A la fabrique culturelle, Open Taqafa réunit des dizaines de créateurs
Underground, voilà comment on pourrait qualifier l’initiative qu’a lancée le collectif Open Taqafa. Baptisé SummerLab, cet événement qui s’étend du 26 au 29 septembre, est avant tout un moment de rencontre entre jeunes créateurs.
Fort d’une première expérience réussie et qui aura rassemblé près de 300 participants, le collectif en est à sa deuxième tentative.
SummerLab est un évènement qui se tient à différentes dates dans plusieurs villes à l’international ; Gijón, Séville, Galice, Nantes et Casablanca sont des destinations parmi d’autres.

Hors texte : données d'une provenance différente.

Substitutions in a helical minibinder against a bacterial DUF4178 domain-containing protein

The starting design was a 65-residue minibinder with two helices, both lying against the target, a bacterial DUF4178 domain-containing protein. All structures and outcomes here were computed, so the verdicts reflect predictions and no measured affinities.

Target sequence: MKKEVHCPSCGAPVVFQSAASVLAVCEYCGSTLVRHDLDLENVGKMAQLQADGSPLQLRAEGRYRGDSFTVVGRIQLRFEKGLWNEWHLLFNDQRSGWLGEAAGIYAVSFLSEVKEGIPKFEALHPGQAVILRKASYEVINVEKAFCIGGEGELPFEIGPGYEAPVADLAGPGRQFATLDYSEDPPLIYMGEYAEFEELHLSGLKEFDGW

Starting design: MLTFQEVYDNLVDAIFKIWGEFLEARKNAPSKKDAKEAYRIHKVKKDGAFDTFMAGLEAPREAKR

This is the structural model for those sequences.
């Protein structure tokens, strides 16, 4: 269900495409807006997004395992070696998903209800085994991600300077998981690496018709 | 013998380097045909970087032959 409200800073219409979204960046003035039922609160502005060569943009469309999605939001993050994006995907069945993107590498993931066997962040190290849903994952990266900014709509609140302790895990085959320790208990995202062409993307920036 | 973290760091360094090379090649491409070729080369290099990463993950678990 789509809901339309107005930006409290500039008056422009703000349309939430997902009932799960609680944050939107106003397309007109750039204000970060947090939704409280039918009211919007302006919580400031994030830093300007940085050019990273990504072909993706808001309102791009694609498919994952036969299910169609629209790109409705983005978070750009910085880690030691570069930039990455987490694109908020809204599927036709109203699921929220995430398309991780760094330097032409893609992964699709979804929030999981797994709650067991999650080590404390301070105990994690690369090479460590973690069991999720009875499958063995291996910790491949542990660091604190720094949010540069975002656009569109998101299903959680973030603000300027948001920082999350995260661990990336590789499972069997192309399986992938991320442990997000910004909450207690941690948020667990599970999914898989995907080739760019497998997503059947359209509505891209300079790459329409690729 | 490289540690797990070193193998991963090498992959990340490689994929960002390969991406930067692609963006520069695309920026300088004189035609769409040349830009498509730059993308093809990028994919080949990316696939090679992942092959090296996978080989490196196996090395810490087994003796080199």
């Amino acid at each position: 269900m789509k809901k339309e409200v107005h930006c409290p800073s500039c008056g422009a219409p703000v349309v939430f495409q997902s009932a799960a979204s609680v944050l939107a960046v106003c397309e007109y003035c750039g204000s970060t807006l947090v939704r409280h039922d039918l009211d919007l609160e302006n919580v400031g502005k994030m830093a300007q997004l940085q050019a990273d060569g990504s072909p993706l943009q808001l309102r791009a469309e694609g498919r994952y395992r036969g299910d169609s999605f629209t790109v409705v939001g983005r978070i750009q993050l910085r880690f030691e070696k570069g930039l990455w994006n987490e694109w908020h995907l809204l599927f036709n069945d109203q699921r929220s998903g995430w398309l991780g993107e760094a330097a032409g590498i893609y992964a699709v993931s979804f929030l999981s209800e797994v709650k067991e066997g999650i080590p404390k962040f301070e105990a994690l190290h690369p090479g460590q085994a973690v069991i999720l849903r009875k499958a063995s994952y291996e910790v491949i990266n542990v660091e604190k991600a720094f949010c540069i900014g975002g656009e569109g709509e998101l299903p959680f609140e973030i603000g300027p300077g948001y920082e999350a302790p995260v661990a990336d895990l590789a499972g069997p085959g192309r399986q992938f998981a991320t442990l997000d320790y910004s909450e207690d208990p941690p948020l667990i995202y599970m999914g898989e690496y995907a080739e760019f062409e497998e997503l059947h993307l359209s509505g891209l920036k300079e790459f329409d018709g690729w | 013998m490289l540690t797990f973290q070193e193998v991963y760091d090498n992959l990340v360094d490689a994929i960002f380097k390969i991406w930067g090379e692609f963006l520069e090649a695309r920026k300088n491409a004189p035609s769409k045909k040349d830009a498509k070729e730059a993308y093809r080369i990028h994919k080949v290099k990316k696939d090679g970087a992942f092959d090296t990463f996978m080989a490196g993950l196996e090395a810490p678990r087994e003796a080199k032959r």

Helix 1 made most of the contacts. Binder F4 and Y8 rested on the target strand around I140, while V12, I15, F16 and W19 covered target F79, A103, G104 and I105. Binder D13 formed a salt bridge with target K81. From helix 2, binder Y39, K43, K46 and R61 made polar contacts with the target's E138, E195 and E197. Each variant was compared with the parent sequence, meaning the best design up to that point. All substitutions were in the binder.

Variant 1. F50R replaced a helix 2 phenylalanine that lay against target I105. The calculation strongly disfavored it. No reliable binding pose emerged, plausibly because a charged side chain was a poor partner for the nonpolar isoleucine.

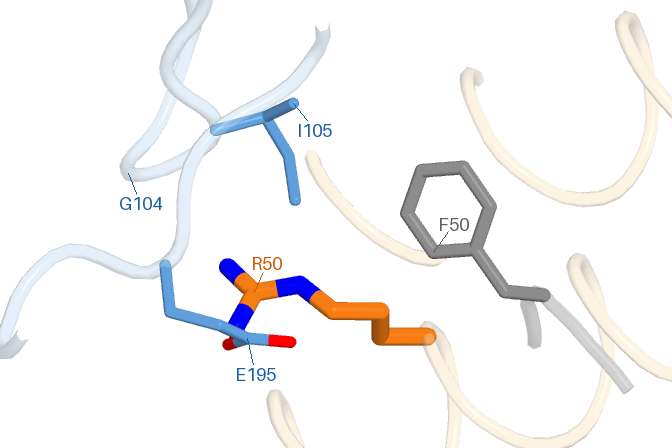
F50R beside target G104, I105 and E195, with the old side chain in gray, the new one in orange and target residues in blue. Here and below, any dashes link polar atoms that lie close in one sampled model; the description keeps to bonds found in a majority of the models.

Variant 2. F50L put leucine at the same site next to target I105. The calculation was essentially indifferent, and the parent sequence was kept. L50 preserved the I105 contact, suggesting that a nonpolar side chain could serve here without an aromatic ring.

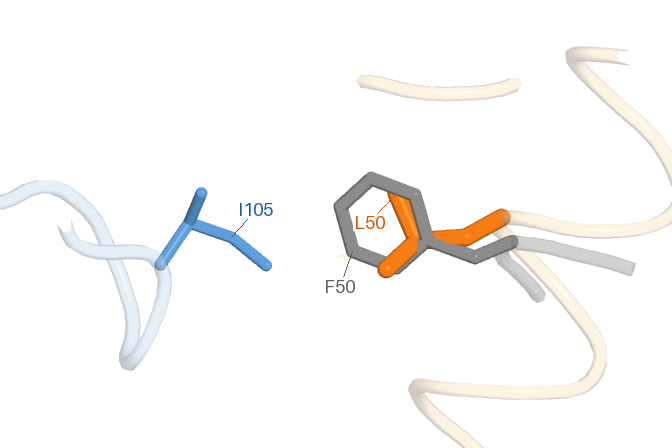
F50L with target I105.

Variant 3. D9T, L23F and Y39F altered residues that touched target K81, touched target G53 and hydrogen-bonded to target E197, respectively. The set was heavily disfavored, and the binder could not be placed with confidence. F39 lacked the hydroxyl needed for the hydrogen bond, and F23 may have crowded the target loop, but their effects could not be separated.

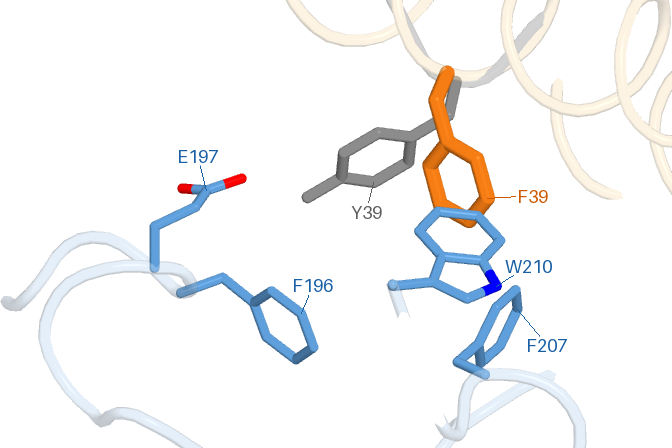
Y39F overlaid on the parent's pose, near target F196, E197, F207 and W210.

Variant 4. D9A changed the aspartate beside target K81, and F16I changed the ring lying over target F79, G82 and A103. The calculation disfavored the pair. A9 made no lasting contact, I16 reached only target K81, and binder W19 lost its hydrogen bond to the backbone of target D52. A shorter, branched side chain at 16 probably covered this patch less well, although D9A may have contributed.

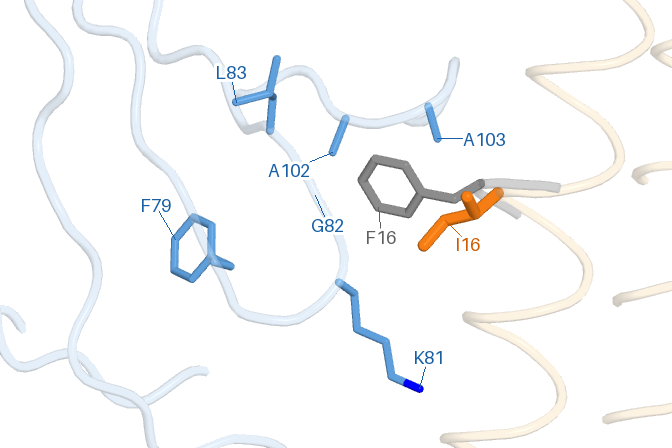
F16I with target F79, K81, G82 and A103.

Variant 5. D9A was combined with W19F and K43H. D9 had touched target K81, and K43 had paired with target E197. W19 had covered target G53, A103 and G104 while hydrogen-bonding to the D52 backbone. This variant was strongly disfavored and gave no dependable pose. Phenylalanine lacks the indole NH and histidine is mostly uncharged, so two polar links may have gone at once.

Au Maroc, c’est la fabrique culturelle qui accueille le SummerLab cette année. Salah Malouli (photo), initiateur du projet, nous parle du fonctionnement et du déroulement des ateliers : «Compte tenu du fait qu’il n’y a aucune programmation préalable, l’évènement commence par une assemblée générale durant laquelle le travail des noyaux est organisé».
En effet, les membres travaillent en cellules. Chaque participant émet une proposition laquelle emportera l’enthousiasme d’autres qui feront, à leur tour, d’autres suggestions pour affiner la création, «plusieurs groupes travaillent en parallèle» nous explique Salah Malouli.
Ces travaux peuvent aller de la performance sonore, visuelle ou artistique au digital. Pour la partie électronique, l’usage des logiciels libres est important. D’ailleurs, l’initiative Open Taqafa insiste sur l’importance du Creative Common et des licences libres comme moyens de diffusion de la culture et la promotion des projets et des initiatives locales. Se servant notamment d’internet comme moyen de diffusion des informations et rencontre des expériences, et ce dans une démarche de promotion de l’Open Source et des pro Commons.
Concrètement, comme le copyright, le Creative Common est un droit patrimonial. Mais à la différence du premier, il permet de libérer tout ou partie des droits de la propriété, selon le vouloir du créateur.
A titre d’exemple, le premier SummerLab a permis d’éditer une bande dessinée collaborative «SkefKef». Ce recueil de nouvelles dessinée est vendu à 30 DH dans son format papier, et sera, le temps de mettre en place la plateforme CC au Maroc, librement téléchargeable sur internet.
Mais est-ce un modèle économiquement viable ?
Salah Malouli estime que oui: «un produit mis sous licence libre ne signifie pas qu’il est gratuit. En effet, il est possible de spécifier que pour un usage commercial, le produit ou la création sera vendu».
Par ailleurs, les habitudes de consommation ont changé, le consommateur de produits culturels fait preuve d’un grand sens de la citoyenneté: «sous licence libre, un produit se diffuse plus facilement. C’est un très bon moyen de promotion. A tel point que, pour un même produit proposé en téléchargement libre ou en version payante, une bonne partie des consommateurs préfèrera encourager la création en l’achetant. C’est le cas du groupe de musique RadioHead à l’échelle internationale, et de la BD SkefKef à notre niveau ! »
Au final, le CC assure une relation directe entre l’artiste et son public. «Il s’agit d’un très bon moyen de contourner l’industrie classique du disc ou de l’édition qui ne laissent, au final, qu’une faible marge au créateur. »
Loin de la culture de masse, le SummerLab réunit outre les pros du dessin, des fans de l’électronique, des poètes, des comédiens… bref, des artistes de toutes les couleurs.